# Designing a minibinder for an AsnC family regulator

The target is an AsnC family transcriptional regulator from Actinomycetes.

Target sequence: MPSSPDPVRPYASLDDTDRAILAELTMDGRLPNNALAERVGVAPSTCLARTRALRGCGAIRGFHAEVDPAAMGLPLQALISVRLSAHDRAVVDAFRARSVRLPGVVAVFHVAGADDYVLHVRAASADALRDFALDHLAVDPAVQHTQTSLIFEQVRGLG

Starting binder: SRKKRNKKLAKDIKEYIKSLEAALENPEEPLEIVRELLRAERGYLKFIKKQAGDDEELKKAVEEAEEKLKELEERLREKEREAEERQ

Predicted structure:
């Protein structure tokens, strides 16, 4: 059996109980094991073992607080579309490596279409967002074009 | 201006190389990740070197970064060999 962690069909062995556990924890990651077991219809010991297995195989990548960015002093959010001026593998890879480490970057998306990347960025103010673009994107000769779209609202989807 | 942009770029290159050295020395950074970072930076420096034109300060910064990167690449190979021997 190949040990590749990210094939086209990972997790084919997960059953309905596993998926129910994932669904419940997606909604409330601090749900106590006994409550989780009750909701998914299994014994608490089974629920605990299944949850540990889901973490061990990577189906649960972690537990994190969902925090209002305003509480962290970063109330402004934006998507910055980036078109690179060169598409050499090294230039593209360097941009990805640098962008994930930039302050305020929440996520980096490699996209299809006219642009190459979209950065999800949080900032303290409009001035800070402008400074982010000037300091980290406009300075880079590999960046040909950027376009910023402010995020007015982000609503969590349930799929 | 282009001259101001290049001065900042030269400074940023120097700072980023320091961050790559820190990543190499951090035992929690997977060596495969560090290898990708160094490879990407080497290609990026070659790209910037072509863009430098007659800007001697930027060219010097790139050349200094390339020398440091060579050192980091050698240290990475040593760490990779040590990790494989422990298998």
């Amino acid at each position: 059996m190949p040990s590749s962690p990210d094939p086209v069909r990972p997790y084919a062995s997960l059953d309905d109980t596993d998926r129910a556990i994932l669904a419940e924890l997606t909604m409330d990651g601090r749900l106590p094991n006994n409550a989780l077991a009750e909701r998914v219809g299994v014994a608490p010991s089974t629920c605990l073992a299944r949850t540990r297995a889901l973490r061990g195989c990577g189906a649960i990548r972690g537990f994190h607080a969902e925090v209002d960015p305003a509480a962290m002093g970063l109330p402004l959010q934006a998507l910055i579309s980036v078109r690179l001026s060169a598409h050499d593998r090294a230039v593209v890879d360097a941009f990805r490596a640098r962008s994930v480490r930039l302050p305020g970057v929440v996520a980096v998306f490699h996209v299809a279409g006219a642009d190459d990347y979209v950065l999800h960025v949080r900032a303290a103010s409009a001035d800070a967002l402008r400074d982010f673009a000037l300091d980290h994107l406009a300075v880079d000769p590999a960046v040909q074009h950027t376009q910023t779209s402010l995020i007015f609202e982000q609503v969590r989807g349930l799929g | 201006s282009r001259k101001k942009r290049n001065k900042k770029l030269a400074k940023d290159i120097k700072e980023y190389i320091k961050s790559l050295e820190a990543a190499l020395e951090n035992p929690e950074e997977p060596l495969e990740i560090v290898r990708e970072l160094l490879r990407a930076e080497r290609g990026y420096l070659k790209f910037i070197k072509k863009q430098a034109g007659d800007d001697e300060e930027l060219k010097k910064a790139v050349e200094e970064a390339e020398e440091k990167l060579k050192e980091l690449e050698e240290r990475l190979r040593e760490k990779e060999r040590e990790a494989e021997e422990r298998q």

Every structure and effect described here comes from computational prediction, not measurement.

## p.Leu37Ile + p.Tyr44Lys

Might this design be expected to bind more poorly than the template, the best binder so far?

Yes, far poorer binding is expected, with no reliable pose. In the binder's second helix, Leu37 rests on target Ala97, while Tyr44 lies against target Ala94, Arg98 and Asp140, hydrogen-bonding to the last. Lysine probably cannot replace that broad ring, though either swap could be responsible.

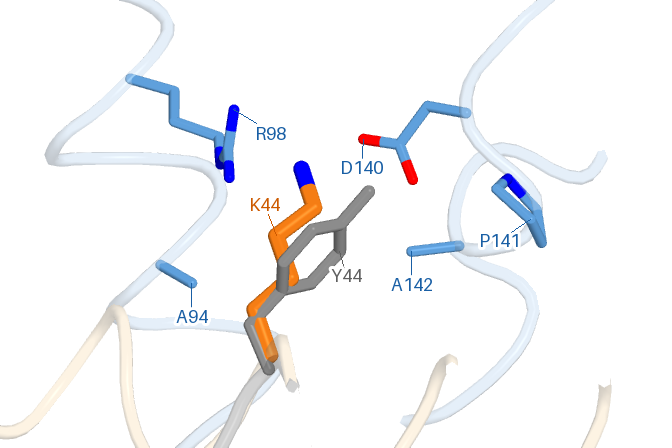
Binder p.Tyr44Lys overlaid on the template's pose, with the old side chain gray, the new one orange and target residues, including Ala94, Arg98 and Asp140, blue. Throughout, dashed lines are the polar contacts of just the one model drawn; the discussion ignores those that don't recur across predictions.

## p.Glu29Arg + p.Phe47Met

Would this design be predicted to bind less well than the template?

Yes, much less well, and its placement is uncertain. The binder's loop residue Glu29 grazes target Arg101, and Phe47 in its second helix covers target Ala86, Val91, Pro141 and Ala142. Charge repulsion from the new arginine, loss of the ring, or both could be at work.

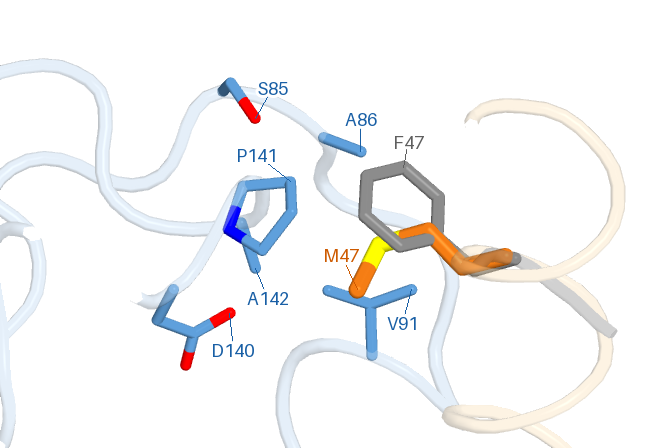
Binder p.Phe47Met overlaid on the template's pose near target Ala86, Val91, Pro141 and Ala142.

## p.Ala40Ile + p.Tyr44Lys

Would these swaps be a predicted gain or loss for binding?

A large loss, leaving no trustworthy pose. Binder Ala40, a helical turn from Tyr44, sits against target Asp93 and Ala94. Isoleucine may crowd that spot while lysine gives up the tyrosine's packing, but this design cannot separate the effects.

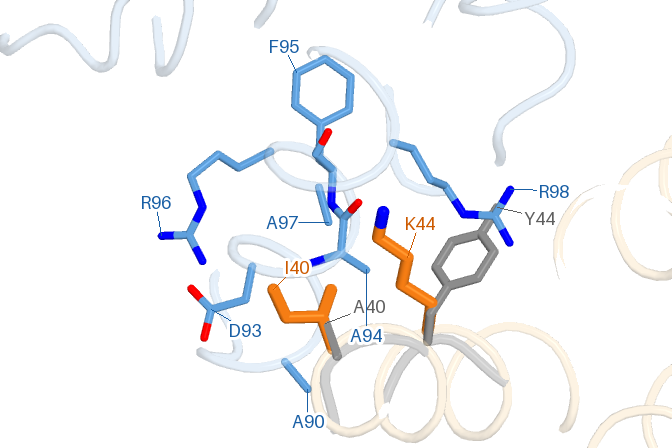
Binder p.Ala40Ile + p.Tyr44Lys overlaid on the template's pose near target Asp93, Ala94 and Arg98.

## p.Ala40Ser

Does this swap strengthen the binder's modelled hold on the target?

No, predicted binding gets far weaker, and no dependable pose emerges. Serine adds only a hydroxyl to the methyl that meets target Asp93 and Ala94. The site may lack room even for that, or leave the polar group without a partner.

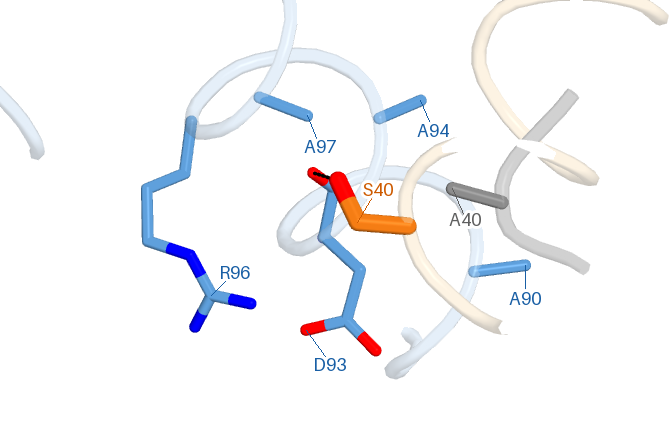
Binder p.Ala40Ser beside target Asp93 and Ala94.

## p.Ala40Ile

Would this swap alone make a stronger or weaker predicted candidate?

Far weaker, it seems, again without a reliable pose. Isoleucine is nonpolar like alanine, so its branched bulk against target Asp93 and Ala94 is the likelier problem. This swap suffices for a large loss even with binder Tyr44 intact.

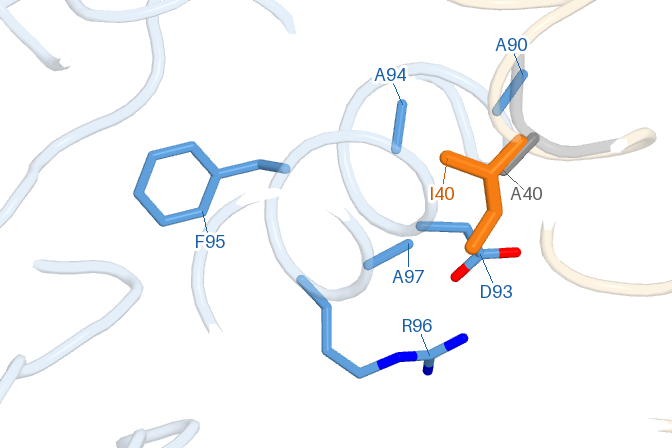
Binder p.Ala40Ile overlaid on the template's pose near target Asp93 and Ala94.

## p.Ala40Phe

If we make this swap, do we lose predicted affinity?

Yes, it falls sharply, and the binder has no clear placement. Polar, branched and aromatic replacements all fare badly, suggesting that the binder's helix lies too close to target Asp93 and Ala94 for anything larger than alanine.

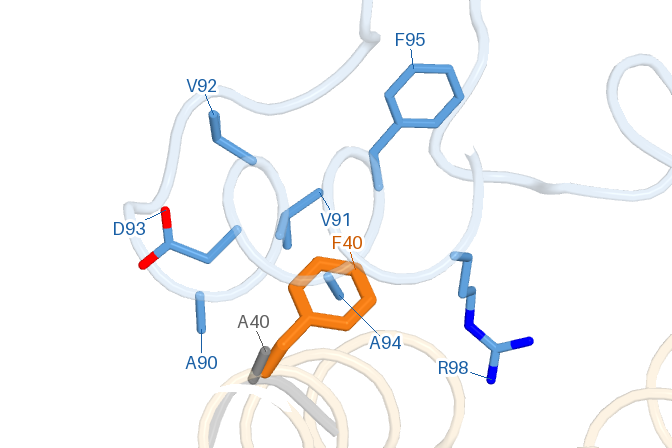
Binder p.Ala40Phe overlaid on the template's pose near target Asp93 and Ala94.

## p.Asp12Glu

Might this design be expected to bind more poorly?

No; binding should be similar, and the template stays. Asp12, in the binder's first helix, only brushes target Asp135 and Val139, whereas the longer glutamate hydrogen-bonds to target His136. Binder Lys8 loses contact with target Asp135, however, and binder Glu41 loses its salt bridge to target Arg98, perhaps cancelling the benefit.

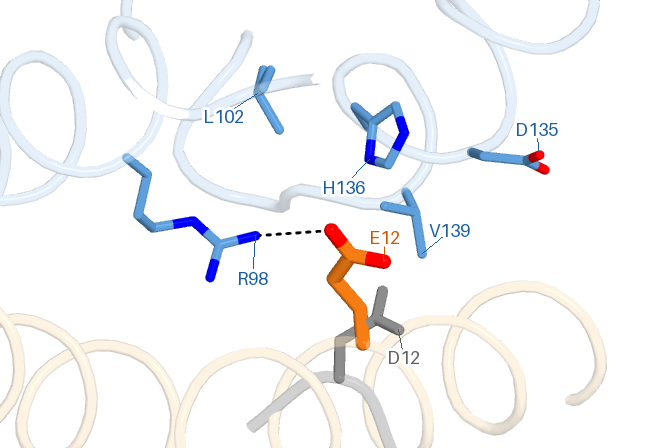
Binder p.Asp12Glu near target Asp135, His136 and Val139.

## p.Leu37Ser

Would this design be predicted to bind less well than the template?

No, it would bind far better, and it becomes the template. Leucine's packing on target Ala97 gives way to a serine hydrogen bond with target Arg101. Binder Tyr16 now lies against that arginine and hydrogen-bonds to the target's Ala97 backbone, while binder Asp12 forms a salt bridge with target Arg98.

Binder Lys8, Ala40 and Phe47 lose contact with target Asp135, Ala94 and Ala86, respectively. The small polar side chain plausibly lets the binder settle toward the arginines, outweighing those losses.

## WHAT TO WORK ON
Skipping every picture, transcribe exactly the lines above from the one containing "Binder p.Ala40Ile overlaid" through the one containing "No, it would", both included.

## RESPONSE AREA
Binder p.Ala40Ile overlaid on the template's pose near target Asp93 and Ala94.

## p.Ala40Phe

If we make this swap, do we lose predicted affinity?

Yes, it falls sharply, and the binder has no clear placement. Polar, branched and aromatic replacements all fare badly, suggesting that the binder's helix lies too close to target Asp93 and Ala94 for anything larger than alanine.

Binder p.Ala40Phe overlaid on the template's pose near target Asp93 and Ala94.

## p.Asp12Glu

Might this design be expected to bind more poorly?

No; binding should be similar, and the template stays. Asp12, in the binder's first helix, only brushes target Asp135 and Val139, whereas the longer glutamate hydrogen-bonds to target His136. Binder Lys8 loses contact with target Asp135, however, and binder Glu41 loses its salt bridge to target Arg98, perhaps cancelling the benefit.

Binder p.Asp12Glu near target Asp135, His136 and Val139.

## p.Leu37Ser

Would this design be predicted to bind less well than the template?

No, it would bind far better, and it becomes the template. Leucine's packing on target Ala97 gives way to a serine hydrogen bond with target Arg101. Binder Tyr16 now lies against that arginine and hydrogen-bonds to the target's Ala97 backbone, while binder Asp12 forms a salt bridge with target Arg98.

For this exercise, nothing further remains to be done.